== Raw data ==

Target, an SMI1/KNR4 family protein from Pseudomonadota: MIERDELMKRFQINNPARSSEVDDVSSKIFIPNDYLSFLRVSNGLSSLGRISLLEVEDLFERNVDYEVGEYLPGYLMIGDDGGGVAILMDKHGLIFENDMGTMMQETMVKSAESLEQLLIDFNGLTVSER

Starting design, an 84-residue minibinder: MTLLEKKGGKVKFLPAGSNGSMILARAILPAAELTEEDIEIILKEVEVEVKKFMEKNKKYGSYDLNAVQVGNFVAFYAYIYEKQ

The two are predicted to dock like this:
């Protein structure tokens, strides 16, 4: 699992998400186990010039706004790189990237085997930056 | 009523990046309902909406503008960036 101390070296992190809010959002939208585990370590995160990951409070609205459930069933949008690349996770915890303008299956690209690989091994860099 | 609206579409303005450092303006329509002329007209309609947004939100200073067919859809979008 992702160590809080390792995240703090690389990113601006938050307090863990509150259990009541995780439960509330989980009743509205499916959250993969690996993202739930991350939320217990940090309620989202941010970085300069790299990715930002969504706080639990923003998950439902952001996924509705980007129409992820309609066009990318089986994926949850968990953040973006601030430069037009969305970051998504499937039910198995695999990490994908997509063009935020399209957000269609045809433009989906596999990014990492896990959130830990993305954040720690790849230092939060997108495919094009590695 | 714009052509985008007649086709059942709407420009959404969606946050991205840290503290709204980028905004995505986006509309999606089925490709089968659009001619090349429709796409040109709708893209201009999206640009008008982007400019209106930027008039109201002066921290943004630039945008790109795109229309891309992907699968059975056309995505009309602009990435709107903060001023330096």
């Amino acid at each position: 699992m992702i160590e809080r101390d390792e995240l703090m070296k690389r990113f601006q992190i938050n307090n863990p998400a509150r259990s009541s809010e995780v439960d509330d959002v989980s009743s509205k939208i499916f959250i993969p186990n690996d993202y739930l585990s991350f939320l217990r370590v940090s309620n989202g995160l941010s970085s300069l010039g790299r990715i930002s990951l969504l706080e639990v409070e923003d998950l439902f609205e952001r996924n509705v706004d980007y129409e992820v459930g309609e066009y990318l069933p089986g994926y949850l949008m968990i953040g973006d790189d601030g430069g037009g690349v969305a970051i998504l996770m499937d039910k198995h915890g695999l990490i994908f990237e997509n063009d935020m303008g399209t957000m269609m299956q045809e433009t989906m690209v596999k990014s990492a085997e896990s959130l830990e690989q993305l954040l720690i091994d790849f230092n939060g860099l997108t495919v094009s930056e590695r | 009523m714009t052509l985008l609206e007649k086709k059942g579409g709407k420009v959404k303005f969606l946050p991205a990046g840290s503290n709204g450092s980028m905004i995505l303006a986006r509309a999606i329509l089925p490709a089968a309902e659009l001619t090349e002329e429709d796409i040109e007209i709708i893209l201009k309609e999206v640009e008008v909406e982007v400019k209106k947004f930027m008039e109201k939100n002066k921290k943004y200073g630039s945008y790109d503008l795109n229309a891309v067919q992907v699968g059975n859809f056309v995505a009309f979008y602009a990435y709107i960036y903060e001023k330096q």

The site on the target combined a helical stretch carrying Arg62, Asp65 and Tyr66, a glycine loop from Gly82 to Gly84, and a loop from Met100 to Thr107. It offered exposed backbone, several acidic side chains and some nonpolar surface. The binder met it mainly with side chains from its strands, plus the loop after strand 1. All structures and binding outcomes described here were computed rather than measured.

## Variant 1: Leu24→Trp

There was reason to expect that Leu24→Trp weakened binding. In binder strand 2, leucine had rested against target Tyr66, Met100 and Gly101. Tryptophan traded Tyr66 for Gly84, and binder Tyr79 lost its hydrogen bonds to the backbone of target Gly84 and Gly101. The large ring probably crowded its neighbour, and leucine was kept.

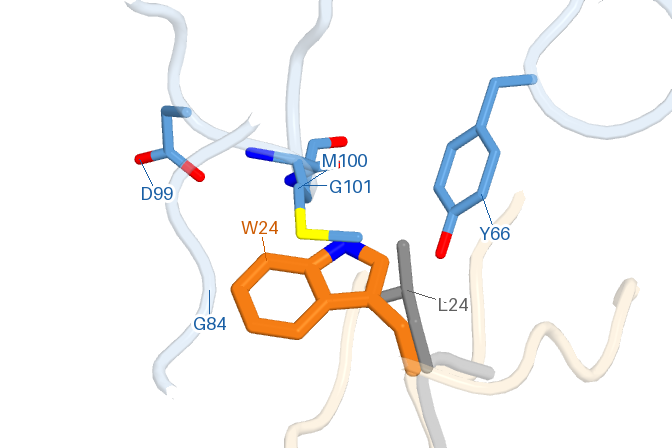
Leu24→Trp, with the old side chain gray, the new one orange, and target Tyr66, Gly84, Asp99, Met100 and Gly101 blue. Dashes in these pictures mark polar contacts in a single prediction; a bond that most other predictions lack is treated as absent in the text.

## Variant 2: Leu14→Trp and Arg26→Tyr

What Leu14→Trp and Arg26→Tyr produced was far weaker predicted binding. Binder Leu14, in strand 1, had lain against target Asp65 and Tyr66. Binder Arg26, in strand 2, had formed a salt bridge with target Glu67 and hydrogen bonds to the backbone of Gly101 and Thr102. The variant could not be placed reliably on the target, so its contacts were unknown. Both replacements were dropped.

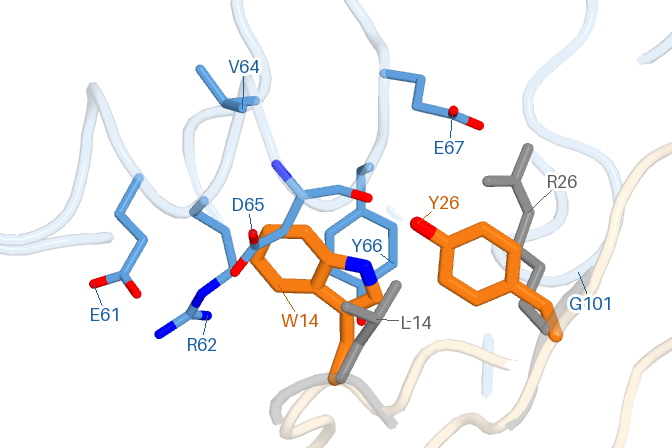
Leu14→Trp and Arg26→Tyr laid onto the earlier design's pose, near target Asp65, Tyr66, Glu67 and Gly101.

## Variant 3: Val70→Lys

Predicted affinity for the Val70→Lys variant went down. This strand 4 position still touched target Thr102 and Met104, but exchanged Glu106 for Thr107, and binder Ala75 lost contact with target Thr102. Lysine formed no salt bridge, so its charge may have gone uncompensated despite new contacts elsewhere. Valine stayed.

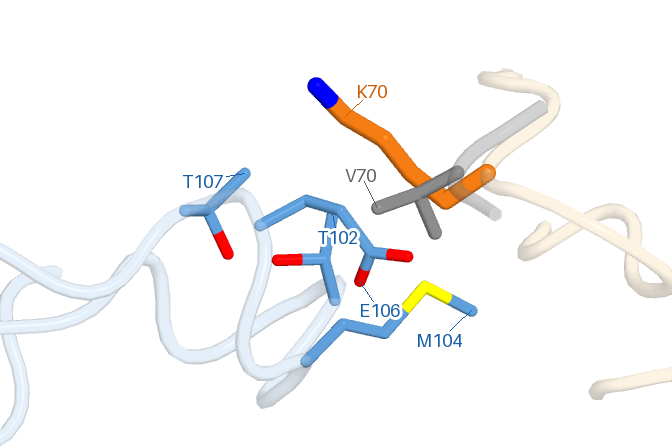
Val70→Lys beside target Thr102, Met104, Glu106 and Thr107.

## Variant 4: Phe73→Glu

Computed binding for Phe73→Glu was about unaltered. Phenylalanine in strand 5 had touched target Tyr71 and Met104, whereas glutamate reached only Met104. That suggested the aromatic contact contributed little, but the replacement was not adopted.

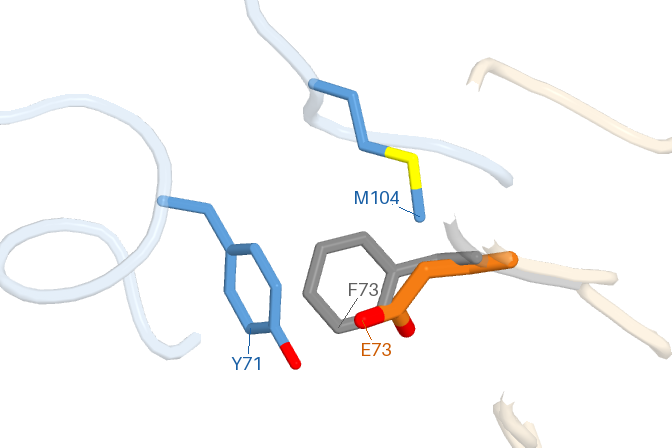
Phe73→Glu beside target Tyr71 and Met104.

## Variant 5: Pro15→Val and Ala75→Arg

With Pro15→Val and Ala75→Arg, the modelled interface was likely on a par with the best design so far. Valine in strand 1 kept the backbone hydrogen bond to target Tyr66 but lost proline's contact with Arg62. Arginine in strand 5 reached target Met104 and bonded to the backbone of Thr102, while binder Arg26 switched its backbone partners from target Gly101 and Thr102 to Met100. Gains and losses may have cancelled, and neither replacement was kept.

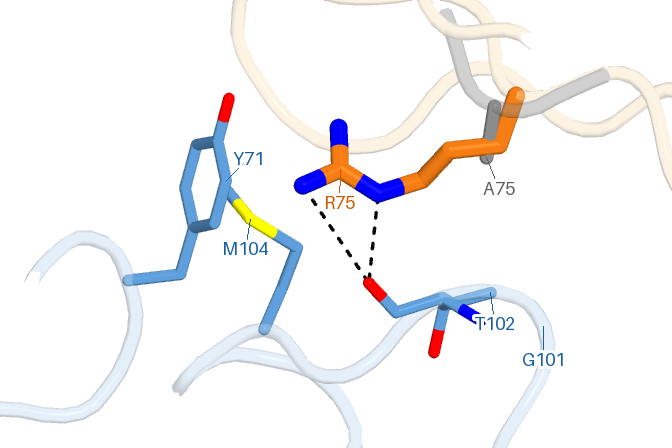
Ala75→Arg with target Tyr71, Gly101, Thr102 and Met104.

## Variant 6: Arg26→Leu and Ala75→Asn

===

* Requirement *
Please return every line from the first one in the records above down to the line containing "Starting design, an", including both, exactly as written and nothing more.

* Response to this exercise *
Target, an SMI1/KNR4 family protein from Pseudomonadota: MIERDELMKRFQINNPARSSEVDDVSSKIFIPNDYLSFLRVSNGLSSLGRISLLEVEDLFERNVDYEVGEYLPGYLMIGDDGGGVAILMDKHGLIFENDMGTMMQETMVKSAESLEQLLIDFNGLTVSER

Starting design, an 84-residue minibinder: MTLLEKKGGKVKFLPAGSNGSMILARAILPAAELTEEDIEIILKEVEVEVKKFMEKNKKYGSYDLNAVQVGNFVAFYAYIYEKQ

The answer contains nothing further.